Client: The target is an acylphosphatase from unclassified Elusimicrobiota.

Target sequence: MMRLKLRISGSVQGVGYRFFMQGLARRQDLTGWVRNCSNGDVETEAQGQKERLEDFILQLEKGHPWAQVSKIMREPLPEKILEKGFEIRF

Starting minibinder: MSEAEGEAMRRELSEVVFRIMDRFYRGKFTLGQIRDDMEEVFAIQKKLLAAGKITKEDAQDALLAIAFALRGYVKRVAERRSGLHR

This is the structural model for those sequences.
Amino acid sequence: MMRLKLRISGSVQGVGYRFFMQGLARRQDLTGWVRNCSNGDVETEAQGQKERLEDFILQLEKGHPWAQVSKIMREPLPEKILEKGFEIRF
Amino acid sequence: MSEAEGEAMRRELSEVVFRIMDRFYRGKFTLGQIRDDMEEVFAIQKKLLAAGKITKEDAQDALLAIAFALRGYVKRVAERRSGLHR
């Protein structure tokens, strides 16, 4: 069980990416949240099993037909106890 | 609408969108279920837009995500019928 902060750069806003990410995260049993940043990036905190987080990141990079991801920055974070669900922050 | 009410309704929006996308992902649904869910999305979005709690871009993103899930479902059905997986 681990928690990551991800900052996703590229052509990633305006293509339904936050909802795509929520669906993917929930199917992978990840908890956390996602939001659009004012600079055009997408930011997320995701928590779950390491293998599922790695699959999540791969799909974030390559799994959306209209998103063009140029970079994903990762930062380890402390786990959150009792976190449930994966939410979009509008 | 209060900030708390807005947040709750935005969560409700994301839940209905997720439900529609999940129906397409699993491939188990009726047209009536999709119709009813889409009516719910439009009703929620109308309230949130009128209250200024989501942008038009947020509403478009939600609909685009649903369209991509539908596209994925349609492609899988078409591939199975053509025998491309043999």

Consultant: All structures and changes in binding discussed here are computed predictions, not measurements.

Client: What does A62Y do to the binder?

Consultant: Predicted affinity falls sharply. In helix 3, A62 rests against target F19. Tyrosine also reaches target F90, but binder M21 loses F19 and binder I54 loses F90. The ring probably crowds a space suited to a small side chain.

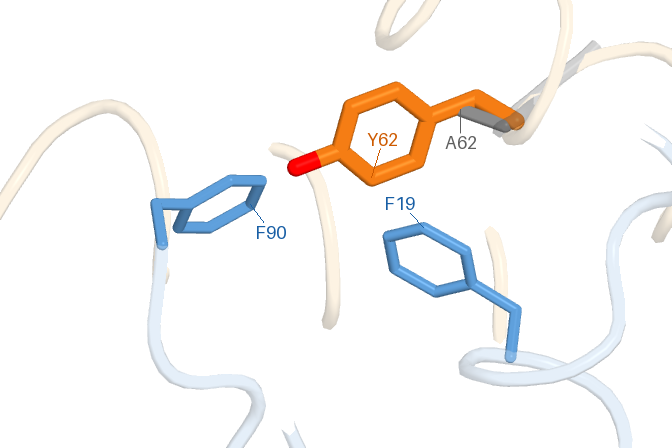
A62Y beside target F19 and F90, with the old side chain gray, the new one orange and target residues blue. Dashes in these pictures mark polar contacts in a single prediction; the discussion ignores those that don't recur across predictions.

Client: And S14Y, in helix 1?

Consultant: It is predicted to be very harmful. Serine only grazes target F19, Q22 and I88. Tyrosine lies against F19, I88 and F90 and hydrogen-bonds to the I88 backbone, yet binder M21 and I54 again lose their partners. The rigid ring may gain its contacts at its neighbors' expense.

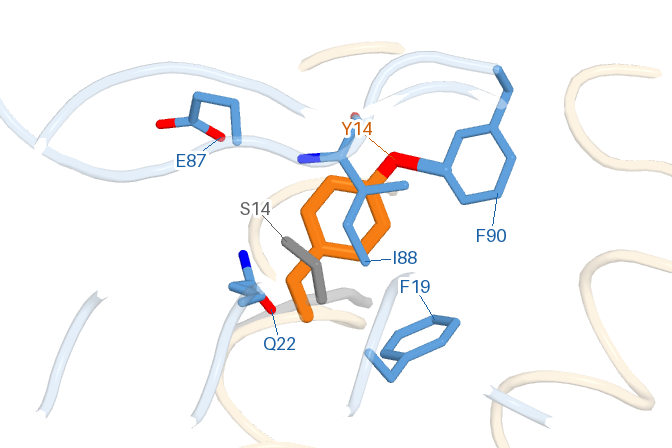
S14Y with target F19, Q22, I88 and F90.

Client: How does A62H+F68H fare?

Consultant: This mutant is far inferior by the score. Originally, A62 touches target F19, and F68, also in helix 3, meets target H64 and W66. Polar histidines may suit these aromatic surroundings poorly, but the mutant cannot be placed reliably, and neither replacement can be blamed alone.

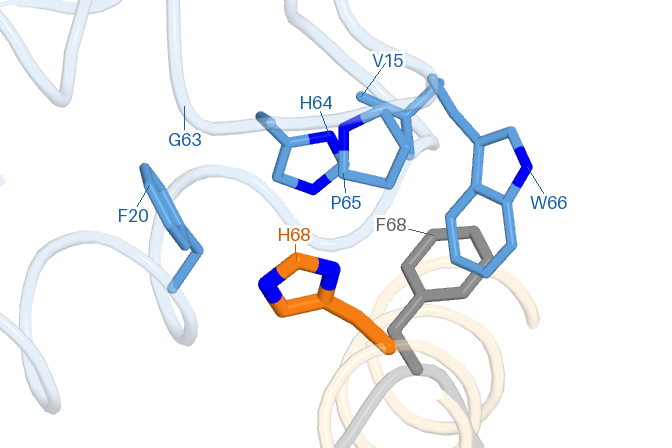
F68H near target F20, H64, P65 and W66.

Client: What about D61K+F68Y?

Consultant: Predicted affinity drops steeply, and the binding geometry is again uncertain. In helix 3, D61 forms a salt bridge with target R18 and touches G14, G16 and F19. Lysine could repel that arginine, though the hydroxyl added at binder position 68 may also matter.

_Task to carry out_:
Write out every entry above exactly as it stands, minus the pictures.

_Written response_:
Client: The target is an acylphosphatase from unclassified Elusimicrobiota.

Target sequence: MMRLKLRISGSVQGVGYRFFMQGLARRQDLTGWVRNCSNGDVETEAQGQKERLEDFILQLEKGHPWAQVSKIMREPLPEKILEKGFEIRF

Starting minibinder: MSEAEGEAMRRELSEVVFRIMDRFYRGKFTLGQIRDDMEEVFAIQKKLLAAGKITKEDAQDALLAIAFALRGYVKRVAERRSGLHR

This is the structural model for those sequences.
Amino acid sequence: MMRLKLRISGSVQGVGYRFFMQGLARRQDLTGWVRNCSNGDVETEAQGQKERLEDFILQLEKGHPWAQVSKIMREPLPEKILEKGFEIRF
Amino acid sequence: MSEAEGEAMRRELSEVVFRIMDRFYRGKFTLGQIRDDMEEVFAIQKKLLAAGKITKEDAQDALLAIAFALRGYVKRVAERRSGLHR
């Protein structure tokens, strides 16, 4: 069980990416949240099993037909106890 | 609408969108279920837009995500019928 902060750069806003990410995260049993940043990036905190987080990141990079991801920055974070669900922050 | 009410309704929006996308992902649904869910999305979005709690871009993103899930479902059905997986 681990928690990551991800900052996703590229052509990633305006293509339904936050909802795509929520669906993917929930199917992978990840908890956390996602939001659009004012600079055009997408930011997320995701928590779950390491293998599922790695699959999540791969799909974030390559799994959306209209998103063009140029970079994903990762930062380890402390786990959150009792976190449930994966939410979009509008 | 209060900030708390807005947040709750935005969560409700994301839940209905997720439900529609999940129906397409699993491939188990009726047209009536999709119709009813889409009516719910439009009703929620109308309230949130009128209250200024989501942008038009947020509403478009939600609909685009649903369209991509539908596209994925349609492609899988078409591939199975053509025998491309043999």

Consultant: All structures and changes in binding discussed here are computed predictions, not measurements.

Client: What does A62Y do to the binder?

Consultant: Predicted affinity falls sharply. In helix 3, A62 rests against target F19. Tyrosine also reaches target F90, but binder M21 loses F19 and binder I54 loses F90. The ring probably crowds a space suited to a small side chain.

A62Y beside target F19 and F90, with the old side chain gray, the new one orange and target residues blue. Dashes in these pictures mark polar contacts in a single prediction; the discussion ignores those that don't recur across predictions.

Client: And S14Y, in helix 1?

Consultant: It is predicted to be very harmful. Serine only grazes target F19, Q22 and I88. Tyrosine lies against F19, I88 and F90 and hydrogen-bonds to the I88 backbone, yet binder M21 and I54 again lose their partners. The rigid ring may gain its contacts at its neighbors' expense.

S14Y with target F19, Q22, I88 and F90.

Client: How does A62H+F68H fare?

Consultant: This mutant is far inferior by the score. Originally, A62 touches target F19, and F68, also in helix 3, meets target H64 and W66. Polar histidines may suit these aromatic surroundings poorly, but the mutant cannot be placed reliably, and neither replacement can be blamed alone.

F68H near target F20, H64, P65 and W66.

Client: What about D61K+F68Y?

Consultant: Predicted affinity drops steeply, and the binding geometry is again uncertain. In helix 3, D61 forms a salt bridge with target R18 and touches G14, G16 and F19. Lysine could repel that arginine, though the hydroxyl added at binder position 68 may also matter.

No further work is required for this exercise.